While the spawning habitat requirements of lungfish have been established through subsequent studies( Brooks and Kind 2002) , the reason behind complete failure of macrophytes to establish and provide habitat within the weir have not been addressed .As a priority the operating requirements to establish macrophytes beds need to be agreed by Sunwater with Macrophyte experts. Until appropriate spawning habitat can be established in the Weir and suitable stable water levels are maintained during spawning , incubation and hatching, lungfish populations in the weir will either fail to reproduce or will need to travel to suitable spawning habitat in unimpounded waters.
The ability for Lungfish to successfully travel upstream to unimpounded waters is compounded by the operators admission that the Burnett Dam Fishway can only operate during times of high flow and greater than 57% storage. The Burnett River Dam has only ever achieved 31 % capacity since commencement of operation.
2.1.2 OUTSTANDING ISSUES
The following issues have not been resolved over the life of the SOMP nor will they be resolved under current arrangements within the ROP
(a) No lungfish spawning or recruitment within the Ned Churchward Weir to date due to;
(b) Insufficient establishment of suitable macrophyte beds for lungfish spawning and recruitment
(c) lack of suitable substrate : and
(d) Egg mortality if spawning did occur ”
My conclusion :
This report gives a reasonable insight into the inability of the resource operator ( Sunwater) to implement the Burnett River Dam Flow Strategy for Lungfish May 2003 with particular reference to special ecological outcomes of the WRP (a) –(e) and (1)

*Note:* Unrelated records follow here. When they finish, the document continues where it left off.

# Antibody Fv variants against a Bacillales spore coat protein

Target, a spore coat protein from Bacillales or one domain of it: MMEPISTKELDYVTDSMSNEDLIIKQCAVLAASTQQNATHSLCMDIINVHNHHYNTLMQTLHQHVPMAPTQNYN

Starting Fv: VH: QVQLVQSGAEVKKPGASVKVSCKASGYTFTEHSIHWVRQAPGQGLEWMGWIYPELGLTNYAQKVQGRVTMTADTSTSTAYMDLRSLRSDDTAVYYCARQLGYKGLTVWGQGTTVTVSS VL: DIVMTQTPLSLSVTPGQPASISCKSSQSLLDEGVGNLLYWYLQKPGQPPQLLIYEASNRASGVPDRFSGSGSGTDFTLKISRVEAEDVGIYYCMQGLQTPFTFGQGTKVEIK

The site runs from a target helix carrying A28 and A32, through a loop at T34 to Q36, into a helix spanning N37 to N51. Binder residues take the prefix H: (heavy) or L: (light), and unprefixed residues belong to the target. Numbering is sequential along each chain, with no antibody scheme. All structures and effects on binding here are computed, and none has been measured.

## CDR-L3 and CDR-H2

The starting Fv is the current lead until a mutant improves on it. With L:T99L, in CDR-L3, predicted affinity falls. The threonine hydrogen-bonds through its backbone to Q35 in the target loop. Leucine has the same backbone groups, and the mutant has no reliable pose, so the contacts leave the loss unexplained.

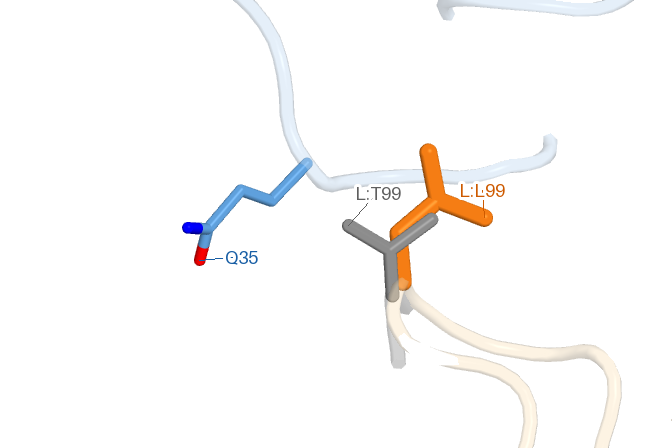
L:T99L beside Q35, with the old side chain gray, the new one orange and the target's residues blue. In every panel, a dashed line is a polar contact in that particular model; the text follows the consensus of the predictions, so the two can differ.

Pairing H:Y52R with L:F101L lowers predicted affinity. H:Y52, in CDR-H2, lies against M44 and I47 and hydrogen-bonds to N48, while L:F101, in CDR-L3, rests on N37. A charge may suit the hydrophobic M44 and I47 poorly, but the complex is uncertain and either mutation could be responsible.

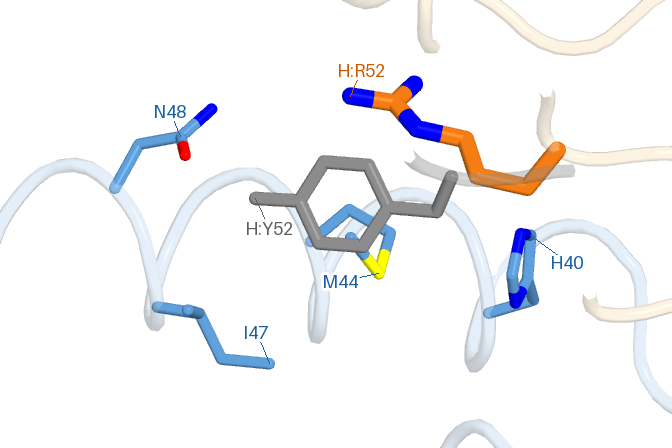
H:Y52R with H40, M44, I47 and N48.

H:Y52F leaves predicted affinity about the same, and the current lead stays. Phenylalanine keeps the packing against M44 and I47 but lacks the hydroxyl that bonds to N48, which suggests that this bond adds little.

• The failure on behalf of the operator ( Sunwater) to implement agreed water level stability management is , a demonstration of non compliance with the policy intent of the Lungfish Flow Strategy and it can successfully be argued as a non compliance of the EPBC Variation of Approval ( EPBC 2001/422) to , “adhere to the environmental flow requirements specified in the Water Resource Plan * Burnett Basin ) 2000 and the Resource Operation Plan ( Burnett Basin) 2003 and the Burnett River Dam Flow Strategy for Lungfish dated 22 May 2003.
So the core issue appears to be a combination of , "failure to mitigate for habitat using the flow strategy and a failure to mitigate for passage using the fishway " , both of which were required under the variation of approval . They have not met the conditons of approval for the variation and according to the EPA report it appears deliberate , maybe that is why Garrett is in 'negotiations'.